Corona Weltanschauung: Brief Reflection on Neoliberal Necropolitics and The State of Art
The pandemic provoked by the Covid-19 is a calamity that brings troubling questions about the passage of the human species on Earth. Even in the corporate media it has been said that the world will no longer be the same after the pandemic. On one hand, there is speculation about the emergence of a dystopian authoritarian world where life takes place in closed environments and human relations are reduced to online interaction monitored by the state / capital’s Big-Brother. On the other hand, it is stated, in a more hopeful way, that the crisis caused by the virus will make an anti-capitalist revolution without people once it reveals the contradiction and the perversion of the system. Following the futurological speculative debate on the media, Giorgio Agamben argues about the risk of the state of exception becoming the norm, while Slavoj Žižek reflects on the emergence of a humanist communism. In this same imaginative but more raw way of thinking, Byung-Chul Han states that China’s “success” in containing the virus will inspire the West to adopt forms of digital control similar to the ones the Communist Party of China has implemented. There is nothing really new on these speculations. The point is that while pop philosophers speculate about the future, life has been extinguished.

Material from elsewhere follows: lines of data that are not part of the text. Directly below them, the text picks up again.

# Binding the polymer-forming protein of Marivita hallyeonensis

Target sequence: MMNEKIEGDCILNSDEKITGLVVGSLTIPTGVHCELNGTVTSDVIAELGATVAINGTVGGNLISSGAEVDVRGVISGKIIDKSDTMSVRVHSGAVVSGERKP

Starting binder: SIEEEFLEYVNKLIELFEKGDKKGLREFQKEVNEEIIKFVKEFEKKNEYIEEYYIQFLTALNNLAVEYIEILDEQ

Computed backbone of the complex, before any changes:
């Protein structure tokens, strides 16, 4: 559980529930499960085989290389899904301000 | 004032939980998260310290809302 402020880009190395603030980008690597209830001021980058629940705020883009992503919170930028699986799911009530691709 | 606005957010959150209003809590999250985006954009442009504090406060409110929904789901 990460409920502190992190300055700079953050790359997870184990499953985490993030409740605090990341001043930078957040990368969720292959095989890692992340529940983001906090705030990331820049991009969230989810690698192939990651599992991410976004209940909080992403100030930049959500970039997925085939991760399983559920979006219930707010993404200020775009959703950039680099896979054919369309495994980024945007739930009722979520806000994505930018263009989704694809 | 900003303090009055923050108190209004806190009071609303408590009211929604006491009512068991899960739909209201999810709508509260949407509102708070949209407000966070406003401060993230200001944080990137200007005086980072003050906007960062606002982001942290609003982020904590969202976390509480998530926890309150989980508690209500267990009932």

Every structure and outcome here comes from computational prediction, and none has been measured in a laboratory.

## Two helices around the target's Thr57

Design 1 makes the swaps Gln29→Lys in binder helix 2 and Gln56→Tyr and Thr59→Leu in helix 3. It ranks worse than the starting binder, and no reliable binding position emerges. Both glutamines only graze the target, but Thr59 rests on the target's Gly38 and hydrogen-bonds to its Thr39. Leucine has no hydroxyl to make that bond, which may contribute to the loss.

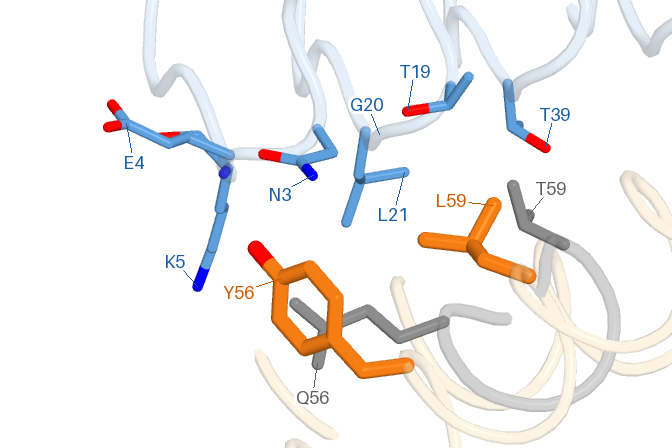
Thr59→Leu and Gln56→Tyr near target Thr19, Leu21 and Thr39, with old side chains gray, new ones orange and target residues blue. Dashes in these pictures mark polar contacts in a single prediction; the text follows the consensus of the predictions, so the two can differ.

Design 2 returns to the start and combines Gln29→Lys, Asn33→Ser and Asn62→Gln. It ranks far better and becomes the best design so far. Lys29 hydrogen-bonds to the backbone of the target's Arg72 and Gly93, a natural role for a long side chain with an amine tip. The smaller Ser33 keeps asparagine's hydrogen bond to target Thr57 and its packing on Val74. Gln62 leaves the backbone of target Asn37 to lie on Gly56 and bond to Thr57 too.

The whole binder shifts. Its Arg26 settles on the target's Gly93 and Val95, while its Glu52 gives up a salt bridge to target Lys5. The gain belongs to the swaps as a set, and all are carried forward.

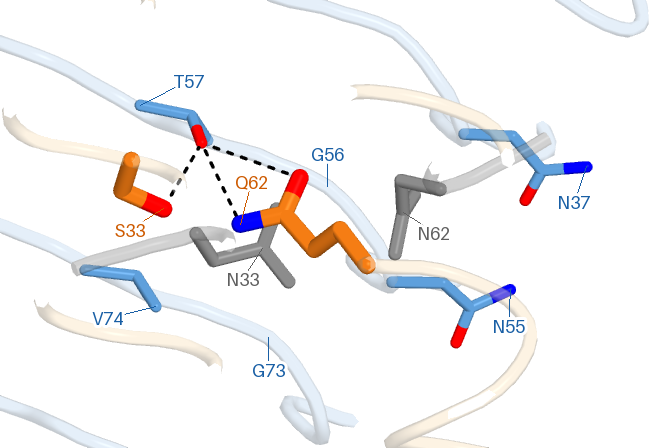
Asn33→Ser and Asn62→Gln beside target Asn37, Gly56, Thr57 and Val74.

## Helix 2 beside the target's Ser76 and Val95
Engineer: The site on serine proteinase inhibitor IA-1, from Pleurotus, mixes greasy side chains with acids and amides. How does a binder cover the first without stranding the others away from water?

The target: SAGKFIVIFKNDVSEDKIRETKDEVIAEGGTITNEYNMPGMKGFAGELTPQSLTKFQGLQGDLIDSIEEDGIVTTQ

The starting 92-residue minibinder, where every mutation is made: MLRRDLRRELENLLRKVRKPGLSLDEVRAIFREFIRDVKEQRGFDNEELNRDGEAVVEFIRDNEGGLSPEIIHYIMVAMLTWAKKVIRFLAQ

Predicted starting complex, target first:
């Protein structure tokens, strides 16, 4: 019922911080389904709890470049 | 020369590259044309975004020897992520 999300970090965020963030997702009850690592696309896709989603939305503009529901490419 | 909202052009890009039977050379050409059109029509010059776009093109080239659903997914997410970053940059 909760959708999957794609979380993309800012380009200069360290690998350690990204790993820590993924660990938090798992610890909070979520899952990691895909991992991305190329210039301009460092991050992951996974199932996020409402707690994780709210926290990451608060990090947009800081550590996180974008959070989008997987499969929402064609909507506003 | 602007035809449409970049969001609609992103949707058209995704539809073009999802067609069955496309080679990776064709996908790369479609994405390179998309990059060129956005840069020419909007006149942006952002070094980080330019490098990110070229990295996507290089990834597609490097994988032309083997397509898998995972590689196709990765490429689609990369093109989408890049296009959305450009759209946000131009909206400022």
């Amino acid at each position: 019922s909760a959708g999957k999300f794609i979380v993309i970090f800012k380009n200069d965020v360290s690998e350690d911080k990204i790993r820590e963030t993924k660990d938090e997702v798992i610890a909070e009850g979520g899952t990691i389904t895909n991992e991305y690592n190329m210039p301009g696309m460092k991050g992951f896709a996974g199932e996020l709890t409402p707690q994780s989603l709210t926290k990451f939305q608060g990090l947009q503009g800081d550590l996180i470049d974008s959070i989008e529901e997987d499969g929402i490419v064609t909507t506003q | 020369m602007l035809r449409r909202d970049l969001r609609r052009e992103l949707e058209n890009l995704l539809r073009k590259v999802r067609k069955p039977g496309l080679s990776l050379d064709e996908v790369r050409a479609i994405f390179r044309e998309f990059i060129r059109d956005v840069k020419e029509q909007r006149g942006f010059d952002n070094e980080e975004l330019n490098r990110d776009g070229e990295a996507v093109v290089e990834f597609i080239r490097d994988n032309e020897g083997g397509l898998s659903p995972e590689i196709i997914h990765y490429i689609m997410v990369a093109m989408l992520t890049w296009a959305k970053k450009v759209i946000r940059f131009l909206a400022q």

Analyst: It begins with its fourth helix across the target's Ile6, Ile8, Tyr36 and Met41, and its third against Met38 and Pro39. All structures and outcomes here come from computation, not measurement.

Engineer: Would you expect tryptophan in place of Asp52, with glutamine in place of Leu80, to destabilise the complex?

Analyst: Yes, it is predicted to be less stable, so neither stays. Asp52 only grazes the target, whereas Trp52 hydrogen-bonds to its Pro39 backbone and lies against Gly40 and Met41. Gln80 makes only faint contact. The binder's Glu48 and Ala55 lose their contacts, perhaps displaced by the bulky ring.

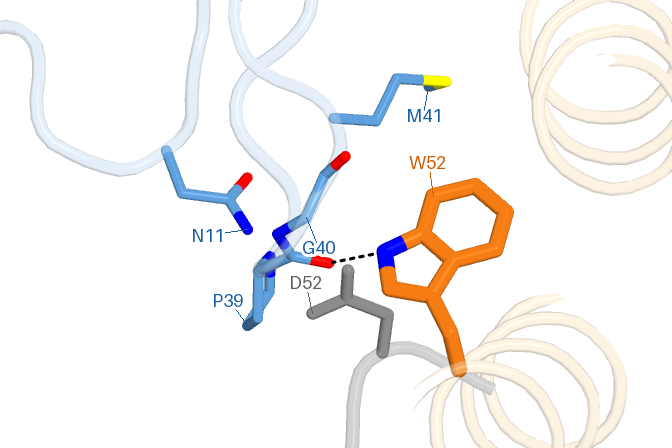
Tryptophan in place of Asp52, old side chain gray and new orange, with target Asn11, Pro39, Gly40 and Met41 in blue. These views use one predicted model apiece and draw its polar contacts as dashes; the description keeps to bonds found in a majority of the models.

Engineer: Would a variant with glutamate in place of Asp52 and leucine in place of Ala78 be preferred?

What everyone knows so far is that the lethality of the coronavirus makes it clear not only that neoliberal democracies are unprepared to deal with humanitarian crises, but also that there is an acute incompatibility between life and capitalism. In the past forty years, this system, especially in its neoliberal version, has intensively operated based on the assumption that one’s life is more worth than another. When analyzing neoliberalism, it is possible to go back in time and compare some of its main characteristics, especially competition and merit, with racist theories such as Herbert Spencer’s social Darwinism. According to Social Daewinism, social life naturally makes the strongest occupy a prominent place in society. Thus, the richest, so to speak, are the ones who survived and adapted, established themselves, in a model of life that is based on competition. The successful rich deserves by its own merit to take its place in society while those who are poor are poor because they were not able to triumph. When this theory is brought into the context of neoliberal social life, a highly competitive reality, even the death of people is naturalized. When a person fails, its failure is seen as its inability to adapt and to be useful to the system. It explains that those who have no practical value to the neoliberal system can be discarded. This logic of discarding “useless life” over “useful life” is, then, informed by idea that an individual must be productive for the functionality of the system. Therefore, it is no surprise that in the first weeks of the pandemic in the West Donald Trump, Boris Johnson and Jair Bolsonaro, main representatives of the far-right politics today, minimized the effects of the virus and adopted the idea of “vertical isolation”. An idea that claims for the isolation of the most fragile people to the virus, elderly people and persons with chronic diseases, while the most resistant ones, the youngest and most prone to work, continue to live and work “normally” maintaining the capital machine working.